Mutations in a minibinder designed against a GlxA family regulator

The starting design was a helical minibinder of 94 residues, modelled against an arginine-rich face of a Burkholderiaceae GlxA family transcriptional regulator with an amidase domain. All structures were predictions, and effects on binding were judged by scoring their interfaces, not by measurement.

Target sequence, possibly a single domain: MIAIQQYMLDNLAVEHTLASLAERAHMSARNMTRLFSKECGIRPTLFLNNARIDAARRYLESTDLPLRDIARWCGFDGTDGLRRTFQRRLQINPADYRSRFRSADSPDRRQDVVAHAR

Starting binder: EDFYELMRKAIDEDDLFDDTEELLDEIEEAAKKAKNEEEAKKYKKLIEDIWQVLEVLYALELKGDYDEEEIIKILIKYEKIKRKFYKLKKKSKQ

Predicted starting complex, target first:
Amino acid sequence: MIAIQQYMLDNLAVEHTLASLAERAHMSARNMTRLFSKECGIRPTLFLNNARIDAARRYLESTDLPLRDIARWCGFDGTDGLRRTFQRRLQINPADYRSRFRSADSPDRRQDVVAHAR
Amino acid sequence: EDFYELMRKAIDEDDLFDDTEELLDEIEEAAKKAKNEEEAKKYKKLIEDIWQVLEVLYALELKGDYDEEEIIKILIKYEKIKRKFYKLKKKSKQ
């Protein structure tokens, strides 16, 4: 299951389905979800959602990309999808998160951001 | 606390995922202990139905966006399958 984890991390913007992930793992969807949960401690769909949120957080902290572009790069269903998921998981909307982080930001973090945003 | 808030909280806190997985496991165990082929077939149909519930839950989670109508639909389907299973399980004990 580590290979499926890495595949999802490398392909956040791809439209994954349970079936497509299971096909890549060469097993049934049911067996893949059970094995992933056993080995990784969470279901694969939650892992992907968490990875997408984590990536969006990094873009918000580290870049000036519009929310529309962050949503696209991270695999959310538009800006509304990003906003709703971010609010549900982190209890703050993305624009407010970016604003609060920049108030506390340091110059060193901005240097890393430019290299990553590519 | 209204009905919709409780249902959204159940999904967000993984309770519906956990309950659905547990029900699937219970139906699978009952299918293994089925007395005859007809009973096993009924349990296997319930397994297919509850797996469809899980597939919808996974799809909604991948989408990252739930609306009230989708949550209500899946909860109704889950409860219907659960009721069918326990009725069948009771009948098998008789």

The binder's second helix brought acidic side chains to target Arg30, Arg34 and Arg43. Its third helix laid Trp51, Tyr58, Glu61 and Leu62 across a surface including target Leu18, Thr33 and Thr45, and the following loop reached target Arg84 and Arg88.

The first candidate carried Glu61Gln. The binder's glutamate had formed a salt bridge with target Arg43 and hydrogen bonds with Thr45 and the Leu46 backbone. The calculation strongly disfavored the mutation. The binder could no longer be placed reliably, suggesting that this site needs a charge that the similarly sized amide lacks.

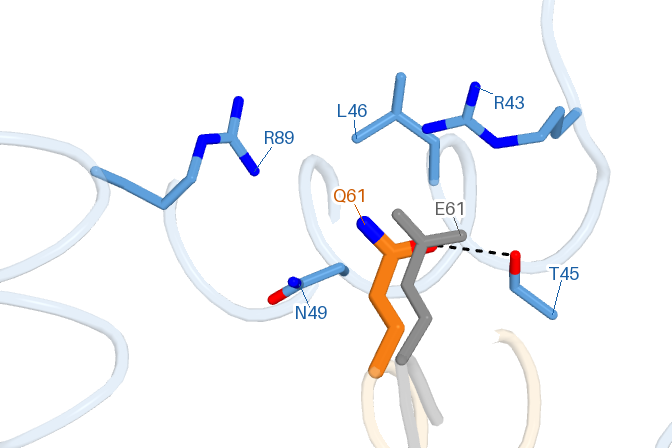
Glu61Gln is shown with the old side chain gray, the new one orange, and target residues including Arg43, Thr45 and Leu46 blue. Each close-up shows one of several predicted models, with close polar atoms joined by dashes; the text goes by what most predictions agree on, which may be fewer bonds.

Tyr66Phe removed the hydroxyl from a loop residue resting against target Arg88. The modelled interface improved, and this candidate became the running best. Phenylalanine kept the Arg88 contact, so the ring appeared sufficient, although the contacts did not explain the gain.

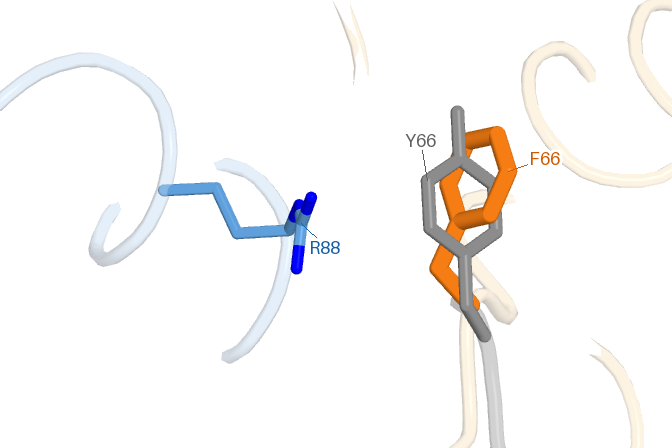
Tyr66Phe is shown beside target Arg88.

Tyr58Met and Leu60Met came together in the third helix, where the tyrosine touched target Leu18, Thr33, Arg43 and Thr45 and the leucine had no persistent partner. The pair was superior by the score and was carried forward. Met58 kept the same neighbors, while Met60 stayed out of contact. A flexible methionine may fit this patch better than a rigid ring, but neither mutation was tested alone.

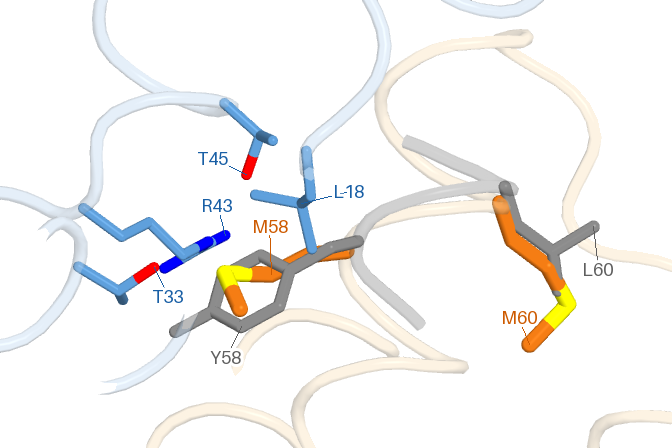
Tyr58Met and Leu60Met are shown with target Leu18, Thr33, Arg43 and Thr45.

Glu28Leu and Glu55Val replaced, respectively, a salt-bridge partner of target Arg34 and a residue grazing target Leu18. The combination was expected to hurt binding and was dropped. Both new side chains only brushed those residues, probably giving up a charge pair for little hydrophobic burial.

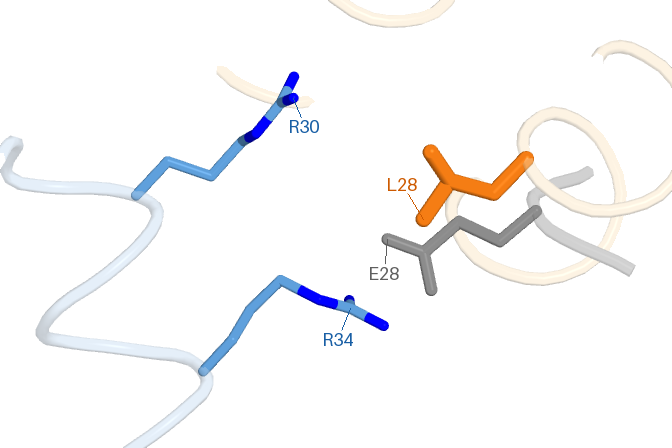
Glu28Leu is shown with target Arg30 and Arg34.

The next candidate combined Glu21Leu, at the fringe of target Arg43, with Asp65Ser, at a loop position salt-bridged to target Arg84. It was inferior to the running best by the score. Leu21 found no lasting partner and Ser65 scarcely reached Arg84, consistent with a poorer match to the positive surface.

****************************************

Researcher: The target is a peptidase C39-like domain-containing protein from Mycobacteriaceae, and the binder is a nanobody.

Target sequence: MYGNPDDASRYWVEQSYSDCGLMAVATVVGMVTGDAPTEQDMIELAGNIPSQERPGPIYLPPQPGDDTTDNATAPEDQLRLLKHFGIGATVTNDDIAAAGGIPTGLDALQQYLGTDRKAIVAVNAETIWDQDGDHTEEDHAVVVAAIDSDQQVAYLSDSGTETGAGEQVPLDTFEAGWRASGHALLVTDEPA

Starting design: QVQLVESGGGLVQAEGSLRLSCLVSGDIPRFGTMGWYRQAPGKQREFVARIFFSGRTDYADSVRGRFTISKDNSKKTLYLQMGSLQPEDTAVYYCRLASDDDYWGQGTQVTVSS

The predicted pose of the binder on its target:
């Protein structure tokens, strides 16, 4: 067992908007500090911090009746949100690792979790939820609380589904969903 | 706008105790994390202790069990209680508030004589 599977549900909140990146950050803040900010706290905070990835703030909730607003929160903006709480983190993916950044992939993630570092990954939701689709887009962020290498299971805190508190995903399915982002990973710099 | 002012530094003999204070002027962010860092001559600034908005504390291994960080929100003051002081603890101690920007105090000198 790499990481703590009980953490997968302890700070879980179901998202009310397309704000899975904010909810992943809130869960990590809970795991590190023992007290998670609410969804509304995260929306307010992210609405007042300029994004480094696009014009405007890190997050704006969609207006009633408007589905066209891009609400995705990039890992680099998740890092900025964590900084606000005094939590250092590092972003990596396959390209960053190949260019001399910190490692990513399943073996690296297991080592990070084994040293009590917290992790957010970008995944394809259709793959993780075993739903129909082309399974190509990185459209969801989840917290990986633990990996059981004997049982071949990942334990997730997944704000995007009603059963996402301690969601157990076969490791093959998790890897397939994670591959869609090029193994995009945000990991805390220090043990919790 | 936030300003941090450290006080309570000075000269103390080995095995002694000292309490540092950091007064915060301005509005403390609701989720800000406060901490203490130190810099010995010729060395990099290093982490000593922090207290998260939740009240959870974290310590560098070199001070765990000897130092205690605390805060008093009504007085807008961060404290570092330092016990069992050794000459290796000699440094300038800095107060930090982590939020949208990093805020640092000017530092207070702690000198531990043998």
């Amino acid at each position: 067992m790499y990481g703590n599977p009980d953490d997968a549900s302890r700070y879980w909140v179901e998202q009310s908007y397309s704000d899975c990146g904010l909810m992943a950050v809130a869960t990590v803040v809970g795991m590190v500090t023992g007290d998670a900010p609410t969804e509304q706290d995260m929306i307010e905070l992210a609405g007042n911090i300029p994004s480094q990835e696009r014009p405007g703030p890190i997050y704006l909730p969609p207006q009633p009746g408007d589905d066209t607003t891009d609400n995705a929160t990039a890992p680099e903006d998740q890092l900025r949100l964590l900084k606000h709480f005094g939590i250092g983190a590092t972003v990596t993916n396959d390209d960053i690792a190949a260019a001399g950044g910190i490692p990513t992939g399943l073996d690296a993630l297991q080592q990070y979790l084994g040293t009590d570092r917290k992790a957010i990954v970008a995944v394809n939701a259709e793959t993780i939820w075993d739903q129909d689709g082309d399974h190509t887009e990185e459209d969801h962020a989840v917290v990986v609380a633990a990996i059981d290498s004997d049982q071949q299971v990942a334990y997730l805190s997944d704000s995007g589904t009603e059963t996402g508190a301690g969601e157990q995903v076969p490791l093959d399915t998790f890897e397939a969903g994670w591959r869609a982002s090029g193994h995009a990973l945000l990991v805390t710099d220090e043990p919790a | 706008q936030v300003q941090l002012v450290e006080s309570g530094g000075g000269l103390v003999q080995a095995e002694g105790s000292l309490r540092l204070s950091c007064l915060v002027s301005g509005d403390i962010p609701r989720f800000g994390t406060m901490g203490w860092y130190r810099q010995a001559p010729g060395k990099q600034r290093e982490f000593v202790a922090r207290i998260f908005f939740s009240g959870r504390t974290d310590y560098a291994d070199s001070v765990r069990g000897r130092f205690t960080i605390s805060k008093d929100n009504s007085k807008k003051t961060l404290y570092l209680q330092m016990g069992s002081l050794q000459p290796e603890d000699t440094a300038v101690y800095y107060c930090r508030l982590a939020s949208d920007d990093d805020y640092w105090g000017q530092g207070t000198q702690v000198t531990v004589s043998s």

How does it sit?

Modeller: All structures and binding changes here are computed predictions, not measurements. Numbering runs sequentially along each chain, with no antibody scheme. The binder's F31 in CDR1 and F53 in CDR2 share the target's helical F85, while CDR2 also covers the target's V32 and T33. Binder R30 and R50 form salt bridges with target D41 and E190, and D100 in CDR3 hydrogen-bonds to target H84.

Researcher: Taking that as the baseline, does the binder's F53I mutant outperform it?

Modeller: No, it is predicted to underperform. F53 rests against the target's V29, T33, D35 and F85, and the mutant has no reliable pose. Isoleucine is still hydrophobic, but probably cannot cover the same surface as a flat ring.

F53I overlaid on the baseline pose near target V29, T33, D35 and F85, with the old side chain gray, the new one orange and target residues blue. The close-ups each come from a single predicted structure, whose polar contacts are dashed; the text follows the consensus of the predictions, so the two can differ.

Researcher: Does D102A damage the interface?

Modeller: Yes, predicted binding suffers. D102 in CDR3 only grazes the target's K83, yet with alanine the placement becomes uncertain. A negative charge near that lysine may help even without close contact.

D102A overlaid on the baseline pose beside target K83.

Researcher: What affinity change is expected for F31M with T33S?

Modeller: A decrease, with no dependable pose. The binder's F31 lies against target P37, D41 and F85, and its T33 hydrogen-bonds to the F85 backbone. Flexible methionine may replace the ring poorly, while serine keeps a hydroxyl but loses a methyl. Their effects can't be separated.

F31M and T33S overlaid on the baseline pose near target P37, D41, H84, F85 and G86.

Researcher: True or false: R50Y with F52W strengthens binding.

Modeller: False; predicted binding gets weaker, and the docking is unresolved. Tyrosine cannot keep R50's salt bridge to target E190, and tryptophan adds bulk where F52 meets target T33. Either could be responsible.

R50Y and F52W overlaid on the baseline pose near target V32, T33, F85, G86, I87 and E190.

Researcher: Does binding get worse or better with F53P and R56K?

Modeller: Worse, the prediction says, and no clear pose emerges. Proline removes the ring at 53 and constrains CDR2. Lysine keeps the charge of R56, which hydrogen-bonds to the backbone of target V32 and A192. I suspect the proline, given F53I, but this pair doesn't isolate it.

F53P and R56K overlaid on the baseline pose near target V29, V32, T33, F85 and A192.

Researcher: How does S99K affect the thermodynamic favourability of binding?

****************************************

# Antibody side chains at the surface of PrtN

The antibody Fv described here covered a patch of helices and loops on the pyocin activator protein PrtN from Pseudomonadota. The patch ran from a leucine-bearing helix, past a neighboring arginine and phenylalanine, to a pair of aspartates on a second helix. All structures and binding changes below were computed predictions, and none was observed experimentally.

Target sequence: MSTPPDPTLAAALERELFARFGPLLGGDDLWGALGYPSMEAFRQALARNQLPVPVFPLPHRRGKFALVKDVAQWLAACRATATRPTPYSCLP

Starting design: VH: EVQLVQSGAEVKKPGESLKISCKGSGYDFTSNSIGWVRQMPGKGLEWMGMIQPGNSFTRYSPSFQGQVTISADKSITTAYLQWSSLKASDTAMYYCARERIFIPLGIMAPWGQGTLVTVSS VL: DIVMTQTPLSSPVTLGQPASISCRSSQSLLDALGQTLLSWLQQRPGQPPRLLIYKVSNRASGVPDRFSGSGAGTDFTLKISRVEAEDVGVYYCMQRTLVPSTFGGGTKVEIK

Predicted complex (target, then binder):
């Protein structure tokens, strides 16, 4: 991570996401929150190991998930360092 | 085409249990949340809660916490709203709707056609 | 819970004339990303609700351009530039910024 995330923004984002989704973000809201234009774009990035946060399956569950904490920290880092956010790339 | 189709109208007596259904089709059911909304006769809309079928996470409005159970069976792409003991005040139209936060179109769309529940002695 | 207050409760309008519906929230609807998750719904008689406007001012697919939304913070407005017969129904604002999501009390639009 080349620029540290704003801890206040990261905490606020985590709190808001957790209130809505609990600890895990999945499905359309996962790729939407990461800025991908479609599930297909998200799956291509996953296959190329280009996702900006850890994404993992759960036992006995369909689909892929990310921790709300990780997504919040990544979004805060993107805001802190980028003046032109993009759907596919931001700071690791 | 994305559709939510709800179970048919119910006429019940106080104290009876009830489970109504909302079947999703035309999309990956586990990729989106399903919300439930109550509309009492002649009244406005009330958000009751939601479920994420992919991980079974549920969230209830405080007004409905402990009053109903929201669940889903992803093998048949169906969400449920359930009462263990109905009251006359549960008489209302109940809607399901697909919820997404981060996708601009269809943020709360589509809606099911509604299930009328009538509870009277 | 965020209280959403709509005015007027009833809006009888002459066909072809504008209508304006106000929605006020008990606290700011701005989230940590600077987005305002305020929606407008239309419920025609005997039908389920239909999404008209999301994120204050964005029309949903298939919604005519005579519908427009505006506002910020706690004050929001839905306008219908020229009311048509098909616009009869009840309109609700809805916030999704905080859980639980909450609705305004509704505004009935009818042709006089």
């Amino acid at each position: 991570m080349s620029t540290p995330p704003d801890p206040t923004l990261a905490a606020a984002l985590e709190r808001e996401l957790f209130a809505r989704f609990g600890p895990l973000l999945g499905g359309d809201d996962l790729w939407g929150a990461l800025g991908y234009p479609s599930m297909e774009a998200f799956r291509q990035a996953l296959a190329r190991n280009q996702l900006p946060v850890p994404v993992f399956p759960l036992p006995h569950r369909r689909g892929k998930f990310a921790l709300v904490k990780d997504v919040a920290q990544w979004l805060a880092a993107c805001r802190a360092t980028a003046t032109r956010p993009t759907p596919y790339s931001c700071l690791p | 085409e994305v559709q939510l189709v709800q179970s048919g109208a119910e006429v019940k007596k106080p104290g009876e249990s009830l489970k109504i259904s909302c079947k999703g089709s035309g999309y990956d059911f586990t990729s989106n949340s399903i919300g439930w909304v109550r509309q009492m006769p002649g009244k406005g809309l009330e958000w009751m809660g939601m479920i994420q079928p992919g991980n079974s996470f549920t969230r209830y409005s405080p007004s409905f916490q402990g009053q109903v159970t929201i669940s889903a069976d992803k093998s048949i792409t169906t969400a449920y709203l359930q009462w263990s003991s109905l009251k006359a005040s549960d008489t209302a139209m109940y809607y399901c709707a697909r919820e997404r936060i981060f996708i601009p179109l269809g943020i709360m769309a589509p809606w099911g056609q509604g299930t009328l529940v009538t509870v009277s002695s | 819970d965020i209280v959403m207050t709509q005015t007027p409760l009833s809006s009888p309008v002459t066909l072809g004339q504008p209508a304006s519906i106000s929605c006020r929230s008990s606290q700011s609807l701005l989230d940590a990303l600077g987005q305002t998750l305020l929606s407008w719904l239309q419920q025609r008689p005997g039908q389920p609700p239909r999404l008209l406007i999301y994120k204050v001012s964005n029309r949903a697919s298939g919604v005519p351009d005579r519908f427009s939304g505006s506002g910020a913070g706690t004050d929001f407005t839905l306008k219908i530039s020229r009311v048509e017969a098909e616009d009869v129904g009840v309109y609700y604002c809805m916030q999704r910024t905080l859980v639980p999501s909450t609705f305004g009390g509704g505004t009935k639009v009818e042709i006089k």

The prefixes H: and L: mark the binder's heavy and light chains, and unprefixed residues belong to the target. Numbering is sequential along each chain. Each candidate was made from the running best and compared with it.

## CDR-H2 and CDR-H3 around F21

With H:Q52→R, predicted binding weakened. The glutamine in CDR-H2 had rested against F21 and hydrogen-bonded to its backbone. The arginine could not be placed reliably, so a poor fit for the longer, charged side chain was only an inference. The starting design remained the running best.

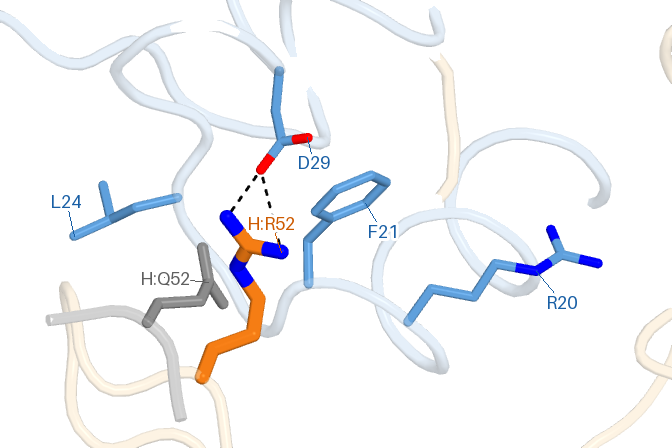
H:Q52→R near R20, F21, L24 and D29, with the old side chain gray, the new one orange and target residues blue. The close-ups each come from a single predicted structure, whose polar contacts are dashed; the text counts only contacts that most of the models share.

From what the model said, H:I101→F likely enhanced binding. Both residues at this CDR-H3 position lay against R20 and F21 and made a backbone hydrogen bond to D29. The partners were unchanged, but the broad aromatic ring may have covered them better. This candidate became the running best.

****************************************

What is required
From the records above, pull every line that carries the word "arginine".

Answer space
The starting design was a helical minibinder of 94 residues, modelled against an arginine-rich face of a Burkholderiaceae GlxA family transcriptional regulator with an amidase domain. All structures were predictions, and effects on binding were judged by scoring their interfaces, not by measurement.
The antibody Fv described here covered a patch of helices and loops on the pyocin activator protein PrtN from Pseudomonadota. The patch ran from a leucine-bearing helix, past a neighboring arginine and phenylalanine, to a pair of aspartates on a second helix. All structures and binding changes below were computed predictions, and none was observed experimentally.
With H:Q52→R, predicted binding weakened. The glutamine in CDR-H2 had rested against F21 and hydrogen-bonded to its backbone. The arginine could not be placed reliably, so a poor fit for the longer, charged side chain was only an inference. The starting design remained the running best.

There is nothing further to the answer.